Es providencial que estas reflexiones se desarrollen en el contexto de un Año Jubilar dedicado a la misericordia, porque también frente a las más diversas situaciones que afectan a la familia, “la Iglesia tiene la misión de anunciar la misericordia de Dios, corazón palpitante del Evangelio, que por su medio debe alcanzar la mente y el corazón de toda persona”, sin excluir ninguna

Ninguna acción de la iglesia  puede carecer de misericordia y, si bien,  hay que cuidar la integridad de la enseñanza moral de la Iglesia, hay que destacar la caridad como respuesta al amor incondicional de Dios. “Ponemos tantas condiciones a la misericordia que la vaciamos de sentido concreto y de significación real, y esa es la peor manera de licuar el Evangelio. Es verdad, por ejemplo, que la misericordia no excluye la justicia y la verdad, pero ante todo tenemos que decir que la misericordia es la plenitud de la justicia y la manifestación más luminosa de la verdad de Dios”.

Es por esto que se habla de un” discernimiento pastoral cargado de amor misericordioso, que siempre se inclina a comprender, a perdonar, a acompañar, a esperar, y sobre todo a integrar. Esa es la lógica que debe predominar en la Iglesia, para «realizar la experiencia de abrir el corazón a cuantos viven en las más contradictorias periferias existenciales». Invito a los fieles que están viviendo situaciones complejas, a que se acerquen con confianza a conversar con sus pastores o con laicos que viven entregados al Señor.
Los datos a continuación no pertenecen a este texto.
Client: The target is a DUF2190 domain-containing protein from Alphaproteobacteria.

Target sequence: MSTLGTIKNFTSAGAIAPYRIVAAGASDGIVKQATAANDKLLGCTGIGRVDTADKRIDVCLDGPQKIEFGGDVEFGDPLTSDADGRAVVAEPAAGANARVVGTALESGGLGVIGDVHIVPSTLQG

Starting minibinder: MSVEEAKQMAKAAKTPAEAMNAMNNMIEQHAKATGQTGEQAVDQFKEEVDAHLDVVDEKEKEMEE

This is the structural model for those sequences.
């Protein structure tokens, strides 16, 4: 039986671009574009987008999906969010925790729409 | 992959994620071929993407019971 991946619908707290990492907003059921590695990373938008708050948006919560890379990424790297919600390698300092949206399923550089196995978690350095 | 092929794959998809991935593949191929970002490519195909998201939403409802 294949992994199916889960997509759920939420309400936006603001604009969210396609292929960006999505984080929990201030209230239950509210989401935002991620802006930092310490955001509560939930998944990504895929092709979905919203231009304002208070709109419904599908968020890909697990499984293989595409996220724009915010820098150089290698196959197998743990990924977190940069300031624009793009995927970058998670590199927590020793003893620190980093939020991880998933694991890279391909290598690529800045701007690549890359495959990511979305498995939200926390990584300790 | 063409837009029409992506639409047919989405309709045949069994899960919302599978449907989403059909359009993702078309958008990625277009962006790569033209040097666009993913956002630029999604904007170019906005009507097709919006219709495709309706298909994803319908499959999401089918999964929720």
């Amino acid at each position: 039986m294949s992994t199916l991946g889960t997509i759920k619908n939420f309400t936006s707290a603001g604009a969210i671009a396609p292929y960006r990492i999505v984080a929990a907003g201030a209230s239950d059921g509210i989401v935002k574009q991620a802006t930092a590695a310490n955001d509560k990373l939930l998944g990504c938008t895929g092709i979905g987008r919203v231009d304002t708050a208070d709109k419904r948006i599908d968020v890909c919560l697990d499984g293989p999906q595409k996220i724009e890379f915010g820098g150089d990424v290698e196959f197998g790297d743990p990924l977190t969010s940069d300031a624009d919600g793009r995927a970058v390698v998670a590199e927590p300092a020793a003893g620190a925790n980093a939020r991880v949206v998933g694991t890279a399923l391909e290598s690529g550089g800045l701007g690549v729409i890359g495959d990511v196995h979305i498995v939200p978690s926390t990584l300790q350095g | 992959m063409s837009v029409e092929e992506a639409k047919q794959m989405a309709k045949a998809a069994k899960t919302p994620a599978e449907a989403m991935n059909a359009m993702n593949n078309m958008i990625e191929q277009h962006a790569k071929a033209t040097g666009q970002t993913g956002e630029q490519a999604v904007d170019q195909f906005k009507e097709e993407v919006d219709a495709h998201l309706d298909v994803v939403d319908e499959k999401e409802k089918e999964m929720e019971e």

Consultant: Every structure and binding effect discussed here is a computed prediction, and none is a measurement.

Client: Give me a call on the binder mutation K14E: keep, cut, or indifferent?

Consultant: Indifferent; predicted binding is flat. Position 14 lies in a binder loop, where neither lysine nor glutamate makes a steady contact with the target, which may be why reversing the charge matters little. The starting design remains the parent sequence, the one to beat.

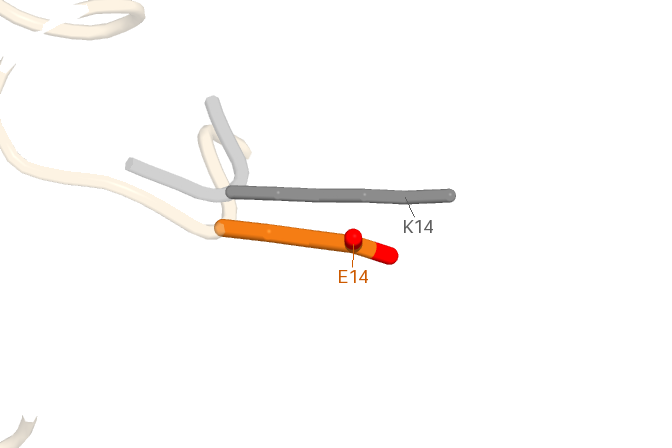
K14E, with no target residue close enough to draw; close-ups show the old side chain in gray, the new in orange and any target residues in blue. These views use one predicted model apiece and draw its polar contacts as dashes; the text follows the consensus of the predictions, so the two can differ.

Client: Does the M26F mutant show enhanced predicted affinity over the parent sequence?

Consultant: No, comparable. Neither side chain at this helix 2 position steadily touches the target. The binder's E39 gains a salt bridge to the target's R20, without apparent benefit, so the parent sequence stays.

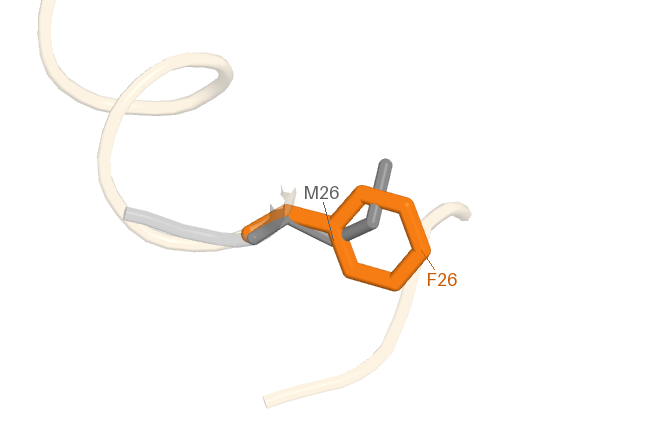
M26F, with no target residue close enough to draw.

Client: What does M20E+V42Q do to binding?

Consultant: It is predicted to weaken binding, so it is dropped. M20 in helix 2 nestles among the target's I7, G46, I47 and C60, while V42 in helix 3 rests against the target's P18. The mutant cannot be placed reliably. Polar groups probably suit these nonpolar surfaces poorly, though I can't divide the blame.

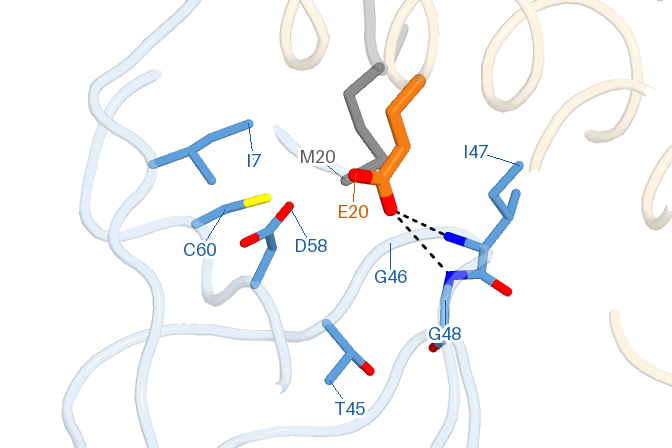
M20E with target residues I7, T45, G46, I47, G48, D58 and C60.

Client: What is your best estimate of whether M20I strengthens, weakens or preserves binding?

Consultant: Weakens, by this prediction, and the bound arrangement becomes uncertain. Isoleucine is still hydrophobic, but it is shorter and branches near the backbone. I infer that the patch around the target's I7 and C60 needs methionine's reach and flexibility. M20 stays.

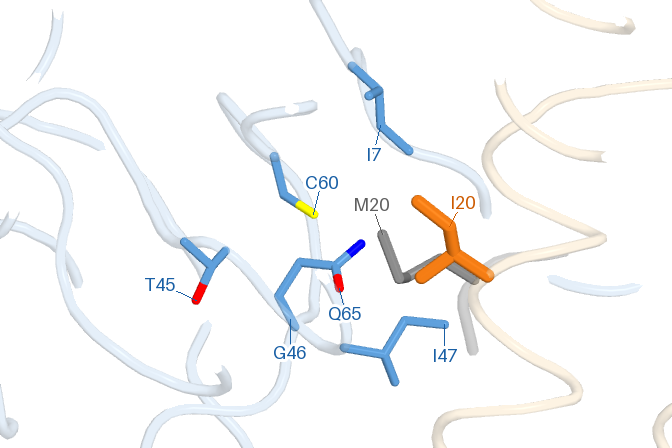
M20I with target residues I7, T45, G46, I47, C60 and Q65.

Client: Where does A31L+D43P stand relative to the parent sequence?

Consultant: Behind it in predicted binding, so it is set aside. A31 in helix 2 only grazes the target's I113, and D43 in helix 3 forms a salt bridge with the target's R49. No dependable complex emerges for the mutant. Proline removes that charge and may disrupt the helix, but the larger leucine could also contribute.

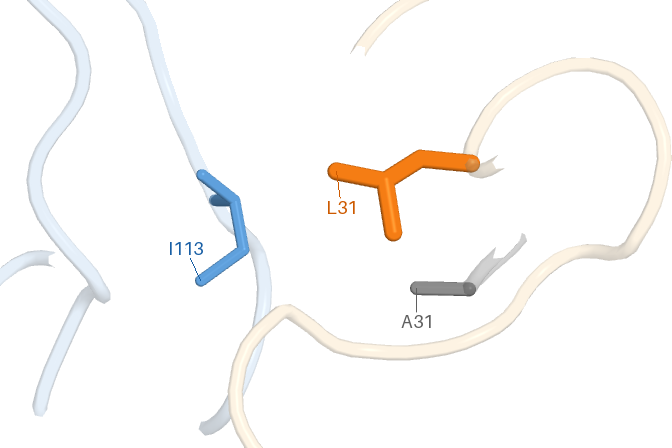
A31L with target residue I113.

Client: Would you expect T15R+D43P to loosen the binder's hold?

No siempre encontrarán en ellos una confirmación de sus propias ideas o deseos, pero seguramente recibirán una luz que les permita comprender mejor lo que les sucede y podrán descubrir un camino de maduración personal. E invito a los pastores a escuchar con afecto y serenidad, con el deseo sincero de entrar en el corazón del drama de las personas y de comprender su punto de vista, para ayudarles a vivir mejor y a reconocer su propio lugar en la Iglesia”.